Cannabis distillates are added to edibles, oils, and dabs, but it's not clear how pure they should be for maximal effect.

Flickr / Symic

But the entourage effect is a lot more complicated now than it was when Mechoulam first coined the term. Marijuana’s entourage has expanded from a small club of cannabinoids to a posse that includes hundreds of other substances — like flavor-making terpenoids, nitrogenous compounds, and hydrocarbons — that might contribute to the entourage effect. In his research on cannabis components for treating pain, psychiatric conditions, and especially cancer, he’s had the “revelation” that the terpenoids are an especially important cancer-fighting part of the cannabis entourage. Whether they work synergistically with the rest of marijuana’s compounds in the same way that THC does remains to be seen, but the science behind the entourage effect suggests that isolating them probably isn’t the best course of action.

The truth is, we just don’t know yet. And that’s a problem, both for scientists studying it and consumers. Russo is concerned about the severe dearth of information about the basic cannabinoids in the products that medical marijuana patients are buying. “A patient is lucky to have just a basic cannabinoid profile of the material that they’re anticipating buying,” he says. He’ll be adding to the industry’s limited knowledge base in August with a review in Advances in Pharmacology about all the cannabinoids for which we have pharmacological information and over 20 terpenoids.

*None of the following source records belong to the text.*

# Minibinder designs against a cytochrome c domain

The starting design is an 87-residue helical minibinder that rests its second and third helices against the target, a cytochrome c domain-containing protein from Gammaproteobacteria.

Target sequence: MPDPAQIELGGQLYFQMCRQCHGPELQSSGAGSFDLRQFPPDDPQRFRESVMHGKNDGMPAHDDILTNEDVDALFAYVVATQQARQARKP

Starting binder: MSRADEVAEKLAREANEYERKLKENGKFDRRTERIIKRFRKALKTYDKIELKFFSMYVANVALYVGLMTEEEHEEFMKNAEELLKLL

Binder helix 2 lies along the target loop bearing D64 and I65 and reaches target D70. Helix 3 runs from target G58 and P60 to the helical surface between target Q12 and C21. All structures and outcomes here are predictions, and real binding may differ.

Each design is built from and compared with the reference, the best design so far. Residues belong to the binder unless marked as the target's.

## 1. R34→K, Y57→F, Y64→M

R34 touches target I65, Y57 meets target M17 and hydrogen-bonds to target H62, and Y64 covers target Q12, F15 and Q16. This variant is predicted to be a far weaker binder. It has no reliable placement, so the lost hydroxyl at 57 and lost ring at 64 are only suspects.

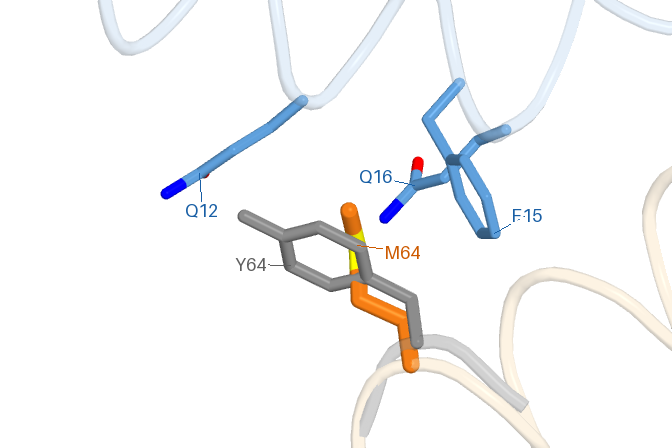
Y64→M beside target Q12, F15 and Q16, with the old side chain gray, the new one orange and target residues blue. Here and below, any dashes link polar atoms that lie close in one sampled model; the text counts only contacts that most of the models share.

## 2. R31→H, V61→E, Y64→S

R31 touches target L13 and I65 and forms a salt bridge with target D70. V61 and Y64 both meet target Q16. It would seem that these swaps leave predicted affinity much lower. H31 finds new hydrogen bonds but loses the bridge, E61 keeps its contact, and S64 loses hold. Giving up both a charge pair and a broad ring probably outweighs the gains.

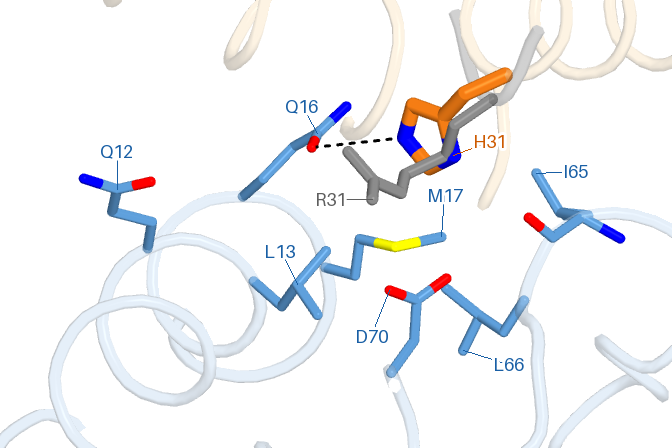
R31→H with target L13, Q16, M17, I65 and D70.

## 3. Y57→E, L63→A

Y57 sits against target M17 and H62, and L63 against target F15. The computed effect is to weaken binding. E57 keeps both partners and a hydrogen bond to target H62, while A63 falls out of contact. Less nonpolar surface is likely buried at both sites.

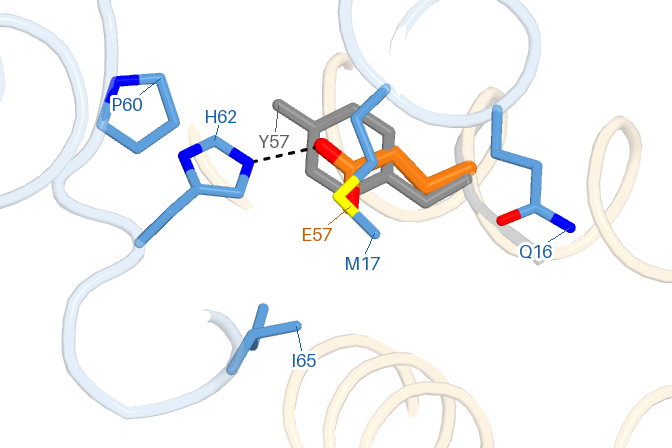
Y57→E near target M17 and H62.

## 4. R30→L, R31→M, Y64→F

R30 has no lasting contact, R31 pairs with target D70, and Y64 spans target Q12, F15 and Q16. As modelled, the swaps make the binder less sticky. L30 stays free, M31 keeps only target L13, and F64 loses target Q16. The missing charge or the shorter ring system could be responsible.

While advances in cannabis biochemistry only seem to complicate our understanding of the entourage effect, they do seem to emphasize one overarching principle: Balance is key. The researchers behind Sativex, a cannabis-based multiple sclerosis drug, realized this when it observed that rougly equal parts THC and CBD were more effective than any one cannabinoid on its own, and it’s likely that future distillers struggling to achieve peak purity will ultimately find this guiding principle handy, too.